PROBLEM REQUIREMENTS:
Give the number of lines in the data below containing the word "toxin", with no other text.

SUPPLIED DATA:
________________
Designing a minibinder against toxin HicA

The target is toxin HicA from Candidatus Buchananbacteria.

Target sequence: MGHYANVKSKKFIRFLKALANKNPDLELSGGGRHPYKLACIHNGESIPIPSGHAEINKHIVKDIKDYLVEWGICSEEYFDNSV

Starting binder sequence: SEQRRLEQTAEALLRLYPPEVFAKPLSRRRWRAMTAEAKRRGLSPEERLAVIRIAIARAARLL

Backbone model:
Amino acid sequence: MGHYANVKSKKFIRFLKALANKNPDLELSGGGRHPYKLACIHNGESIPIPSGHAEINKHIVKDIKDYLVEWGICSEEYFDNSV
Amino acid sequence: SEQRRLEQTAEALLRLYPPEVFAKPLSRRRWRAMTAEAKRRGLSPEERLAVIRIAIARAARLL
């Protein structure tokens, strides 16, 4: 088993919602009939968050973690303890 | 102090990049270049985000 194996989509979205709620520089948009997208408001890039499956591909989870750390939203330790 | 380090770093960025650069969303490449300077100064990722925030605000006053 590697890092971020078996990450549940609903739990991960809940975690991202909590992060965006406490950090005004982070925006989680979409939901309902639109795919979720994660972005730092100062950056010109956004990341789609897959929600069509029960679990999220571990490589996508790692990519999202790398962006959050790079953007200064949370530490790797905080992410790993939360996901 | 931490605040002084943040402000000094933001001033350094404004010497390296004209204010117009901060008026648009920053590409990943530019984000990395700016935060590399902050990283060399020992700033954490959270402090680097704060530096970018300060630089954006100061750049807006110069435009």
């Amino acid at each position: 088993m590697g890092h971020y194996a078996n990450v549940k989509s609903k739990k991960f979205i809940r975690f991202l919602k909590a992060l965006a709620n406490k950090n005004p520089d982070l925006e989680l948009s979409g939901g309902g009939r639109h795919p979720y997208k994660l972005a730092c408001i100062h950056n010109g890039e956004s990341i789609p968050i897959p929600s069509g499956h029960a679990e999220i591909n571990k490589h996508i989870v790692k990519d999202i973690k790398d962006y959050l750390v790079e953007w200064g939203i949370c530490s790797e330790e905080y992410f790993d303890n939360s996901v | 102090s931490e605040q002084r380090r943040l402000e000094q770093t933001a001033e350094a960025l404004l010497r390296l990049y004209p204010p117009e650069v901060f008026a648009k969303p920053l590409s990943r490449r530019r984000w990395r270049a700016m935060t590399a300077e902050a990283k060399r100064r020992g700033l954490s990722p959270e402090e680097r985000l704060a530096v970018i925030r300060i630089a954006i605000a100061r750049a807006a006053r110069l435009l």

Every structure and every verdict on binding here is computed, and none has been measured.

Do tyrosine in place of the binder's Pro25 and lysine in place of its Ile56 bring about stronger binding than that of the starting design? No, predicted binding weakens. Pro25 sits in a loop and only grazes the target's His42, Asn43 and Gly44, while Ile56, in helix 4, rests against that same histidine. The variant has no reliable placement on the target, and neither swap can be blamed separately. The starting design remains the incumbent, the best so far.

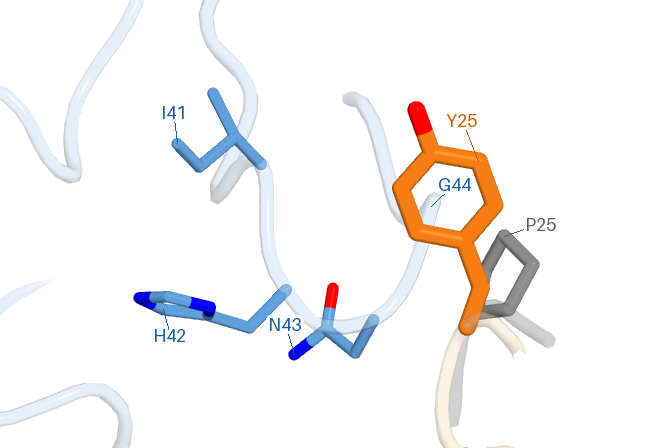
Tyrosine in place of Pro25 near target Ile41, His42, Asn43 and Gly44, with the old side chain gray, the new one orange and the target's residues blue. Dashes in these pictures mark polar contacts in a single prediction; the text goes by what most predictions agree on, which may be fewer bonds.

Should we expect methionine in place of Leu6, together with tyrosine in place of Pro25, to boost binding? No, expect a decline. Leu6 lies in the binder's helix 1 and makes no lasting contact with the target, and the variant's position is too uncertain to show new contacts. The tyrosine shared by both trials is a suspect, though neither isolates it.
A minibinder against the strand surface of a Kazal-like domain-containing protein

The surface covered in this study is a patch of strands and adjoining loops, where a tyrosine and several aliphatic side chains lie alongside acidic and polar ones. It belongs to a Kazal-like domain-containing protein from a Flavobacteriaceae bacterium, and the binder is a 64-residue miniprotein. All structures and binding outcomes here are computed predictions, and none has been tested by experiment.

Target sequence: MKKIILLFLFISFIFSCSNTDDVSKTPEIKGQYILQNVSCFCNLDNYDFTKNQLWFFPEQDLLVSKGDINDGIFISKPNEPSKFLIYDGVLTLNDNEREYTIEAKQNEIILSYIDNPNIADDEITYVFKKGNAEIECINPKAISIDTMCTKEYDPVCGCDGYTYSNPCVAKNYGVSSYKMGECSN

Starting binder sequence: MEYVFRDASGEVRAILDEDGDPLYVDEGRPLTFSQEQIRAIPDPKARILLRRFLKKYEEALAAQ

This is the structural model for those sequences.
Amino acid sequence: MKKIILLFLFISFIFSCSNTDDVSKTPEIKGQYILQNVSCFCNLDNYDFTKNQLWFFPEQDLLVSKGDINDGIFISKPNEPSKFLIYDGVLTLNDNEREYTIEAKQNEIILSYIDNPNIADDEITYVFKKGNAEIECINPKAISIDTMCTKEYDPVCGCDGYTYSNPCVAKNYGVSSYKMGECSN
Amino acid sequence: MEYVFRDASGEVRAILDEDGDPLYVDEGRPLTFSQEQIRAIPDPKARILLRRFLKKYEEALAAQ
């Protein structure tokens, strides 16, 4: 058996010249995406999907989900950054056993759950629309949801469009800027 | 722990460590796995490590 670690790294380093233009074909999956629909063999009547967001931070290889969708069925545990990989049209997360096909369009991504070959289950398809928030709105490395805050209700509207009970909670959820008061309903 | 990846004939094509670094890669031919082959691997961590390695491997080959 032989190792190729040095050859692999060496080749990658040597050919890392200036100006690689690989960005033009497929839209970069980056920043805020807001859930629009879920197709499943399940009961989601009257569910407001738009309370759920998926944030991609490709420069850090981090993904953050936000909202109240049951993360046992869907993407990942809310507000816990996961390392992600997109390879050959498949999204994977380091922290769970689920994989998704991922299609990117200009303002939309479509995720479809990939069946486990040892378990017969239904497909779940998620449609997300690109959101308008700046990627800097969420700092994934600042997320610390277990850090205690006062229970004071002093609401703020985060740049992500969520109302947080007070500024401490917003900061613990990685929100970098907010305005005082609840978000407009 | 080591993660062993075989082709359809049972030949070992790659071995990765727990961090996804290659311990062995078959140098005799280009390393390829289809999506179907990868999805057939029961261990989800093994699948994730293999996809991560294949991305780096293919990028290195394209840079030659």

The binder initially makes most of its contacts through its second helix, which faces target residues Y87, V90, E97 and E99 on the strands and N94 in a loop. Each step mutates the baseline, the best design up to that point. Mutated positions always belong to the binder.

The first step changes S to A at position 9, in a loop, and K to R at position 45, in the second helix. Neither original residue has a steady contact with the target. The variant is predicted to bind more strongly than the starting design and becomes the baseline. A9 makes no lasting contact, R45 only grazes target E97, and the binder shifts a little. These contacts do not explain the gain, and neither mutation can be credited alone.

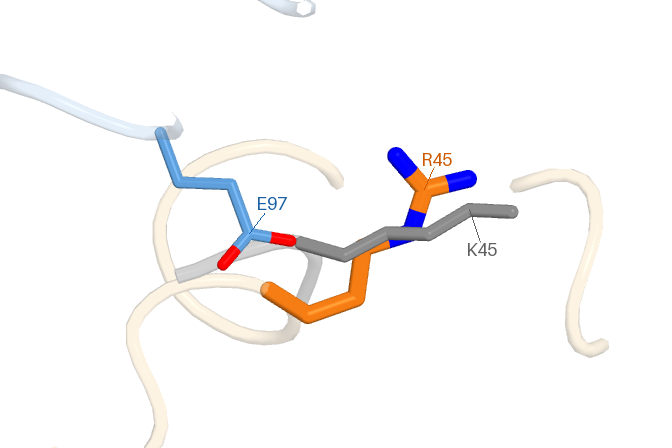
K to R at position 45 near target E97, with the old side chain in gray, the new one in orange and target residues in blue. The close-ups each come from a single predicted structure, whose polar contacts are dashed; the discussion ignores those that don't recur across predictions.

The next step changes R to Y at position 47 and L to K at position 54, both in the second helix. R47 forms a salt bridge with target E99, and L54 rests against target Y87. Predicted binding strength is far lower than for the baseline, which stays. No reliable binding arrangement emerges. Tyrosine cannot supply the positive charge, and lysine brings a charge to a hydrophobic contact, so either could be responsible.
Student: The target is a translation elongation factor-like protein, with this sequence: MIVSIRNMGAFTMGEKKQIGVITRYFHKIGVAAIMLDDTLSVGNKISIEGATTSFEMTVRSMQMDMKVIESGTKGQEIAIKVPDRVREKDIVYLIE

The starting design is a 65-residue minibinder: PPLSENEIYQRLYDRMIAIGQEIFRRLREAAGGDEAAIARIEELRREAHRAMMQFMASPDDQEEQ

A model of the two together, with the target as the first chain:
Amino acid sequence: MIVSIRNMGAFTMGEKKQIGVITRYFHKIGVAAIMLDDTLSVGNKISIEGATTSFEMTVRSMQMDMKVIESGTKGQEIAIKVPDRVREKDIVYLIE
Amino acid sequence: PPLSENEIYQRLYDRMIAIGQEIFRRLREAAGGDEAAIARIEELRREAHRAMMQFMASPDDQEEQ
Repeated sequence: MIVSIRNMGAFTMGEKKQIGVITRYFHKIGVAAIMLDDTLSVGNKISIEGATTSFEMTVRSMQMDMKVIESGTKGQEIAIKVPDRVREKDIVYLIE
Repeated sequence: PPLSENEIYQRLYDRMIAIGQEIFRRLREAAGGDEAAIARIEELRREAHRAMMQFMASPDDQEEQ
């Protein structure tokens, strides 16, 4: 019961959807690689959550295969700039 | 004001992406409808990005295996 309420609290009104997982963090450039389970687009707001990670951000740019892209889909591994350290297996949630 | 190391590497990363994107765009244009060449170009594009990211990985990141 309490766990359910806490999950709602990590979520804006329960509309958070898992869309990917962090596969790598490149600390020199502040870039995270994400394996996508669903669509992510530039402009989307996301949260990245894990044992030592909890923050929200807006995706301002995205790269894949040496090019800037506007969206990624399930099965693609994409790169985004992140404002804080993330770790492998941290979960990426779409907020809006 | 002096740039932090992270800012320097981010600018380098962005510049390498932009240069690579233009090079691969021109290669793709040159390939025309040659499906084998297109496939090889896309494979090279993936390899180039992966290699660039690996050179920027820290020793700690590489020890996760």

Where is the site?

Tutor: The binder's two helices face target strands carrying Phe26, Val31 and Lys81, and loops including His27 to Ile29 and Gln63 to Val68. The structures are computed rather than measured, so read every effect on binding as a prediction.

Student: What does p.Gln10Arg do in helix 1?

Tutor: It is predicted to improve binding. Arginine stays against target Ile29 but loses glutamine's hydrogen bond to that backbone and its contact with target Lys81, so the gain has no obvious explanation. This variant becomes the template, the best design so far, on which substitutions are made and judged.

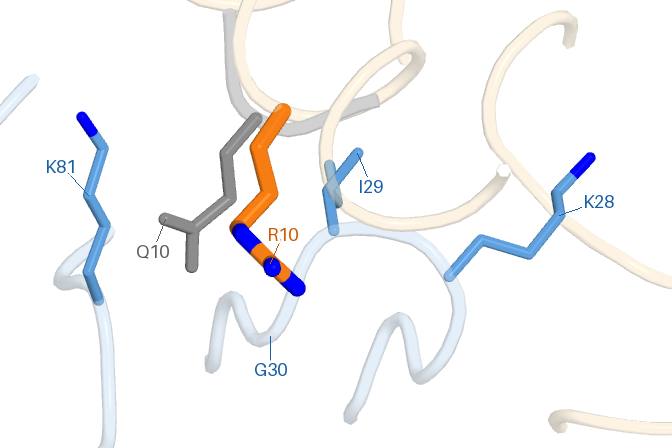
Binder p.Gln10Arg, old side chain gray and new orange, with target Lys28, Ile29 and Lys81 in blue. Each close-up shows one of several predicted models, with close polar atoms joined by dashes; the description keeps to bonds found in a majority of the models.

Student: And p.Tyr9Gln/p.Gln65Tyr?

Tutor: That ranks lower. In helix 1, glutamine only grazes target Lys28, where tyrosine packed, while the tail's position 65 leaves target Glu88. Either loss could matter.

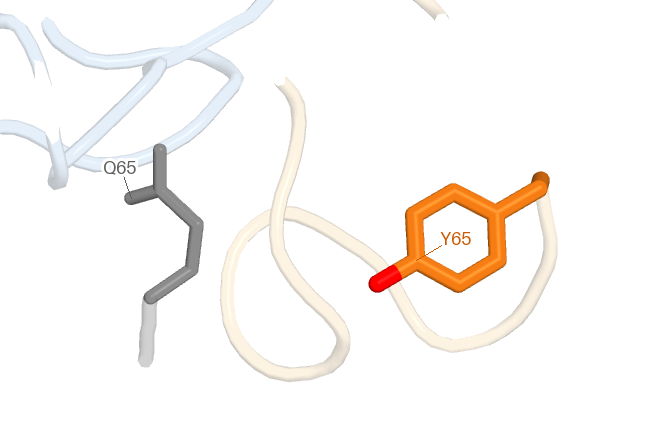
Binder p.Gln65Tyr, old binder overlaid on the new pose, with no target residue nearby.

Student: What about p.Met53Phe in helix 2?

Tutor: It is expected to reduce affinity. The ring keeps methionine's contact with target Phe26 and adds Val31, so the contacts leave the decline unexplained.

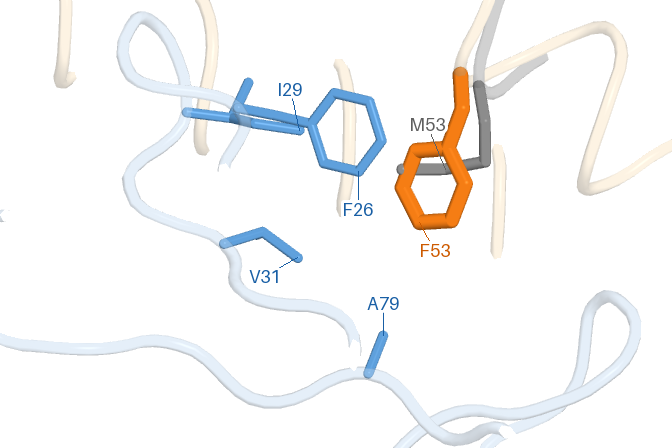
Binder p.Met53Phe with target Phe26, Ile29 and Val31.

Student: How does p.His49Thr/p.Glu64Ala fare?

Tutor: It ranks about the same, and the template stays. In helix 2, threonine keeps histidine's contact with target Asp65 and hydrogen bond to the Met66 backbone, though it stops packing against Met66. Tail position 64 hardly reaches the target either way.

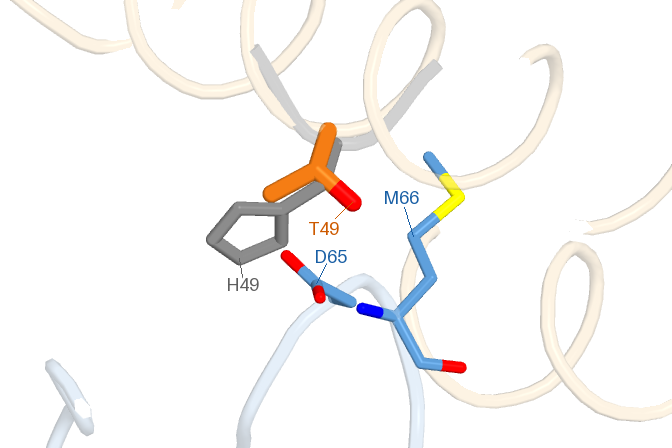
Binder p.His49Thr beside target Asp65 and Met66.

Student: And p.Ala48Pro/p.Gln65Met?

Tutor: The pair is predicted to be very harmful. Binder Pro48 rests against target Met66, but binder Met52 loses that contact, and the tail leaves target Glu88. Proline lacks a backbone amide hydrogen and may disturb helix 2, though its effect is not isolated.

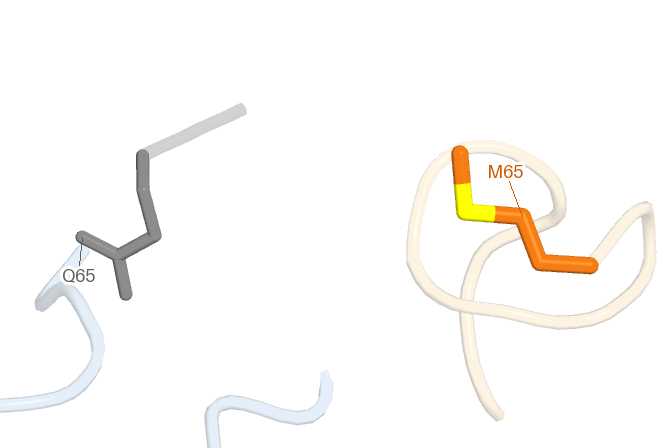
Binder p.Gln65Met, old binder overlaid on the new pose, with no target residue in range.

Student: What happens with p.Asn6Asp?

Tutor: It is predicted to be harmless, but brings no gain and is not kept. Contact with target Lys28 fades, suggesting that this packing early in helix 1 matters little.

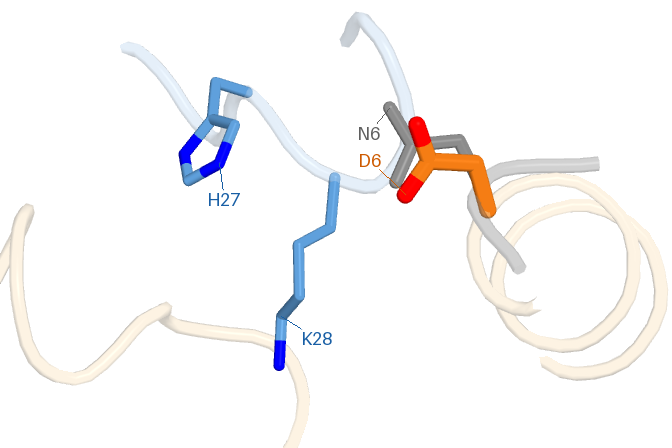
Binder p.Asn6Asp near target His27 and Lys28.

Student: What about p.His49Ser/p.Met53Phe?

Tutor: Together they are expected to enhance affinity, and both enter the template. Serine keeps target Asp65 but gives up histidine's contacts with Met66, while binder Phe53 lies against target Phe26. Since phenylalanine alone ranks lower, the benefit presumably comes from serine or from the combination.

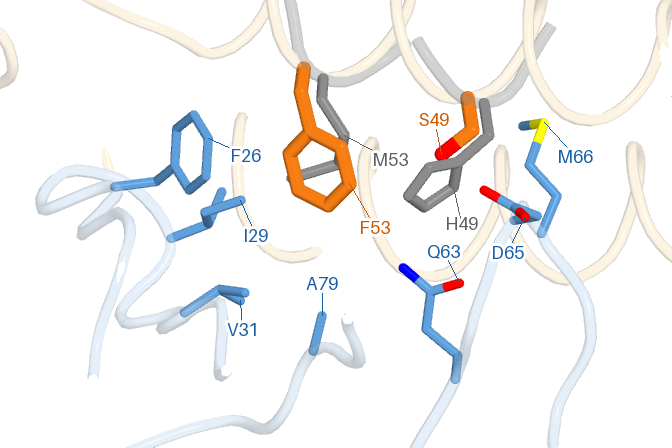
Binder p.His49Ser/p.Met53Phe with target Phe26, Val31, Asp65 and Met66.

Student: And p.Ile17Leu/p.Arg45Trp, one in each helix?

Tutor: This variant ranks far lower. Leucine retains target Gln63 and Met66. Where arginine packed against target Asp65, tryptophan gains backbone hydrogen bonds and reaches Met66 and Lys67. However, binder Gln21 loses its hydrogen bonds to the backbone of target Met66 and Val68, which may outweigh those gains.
________________
RESPONSE BELOW:
2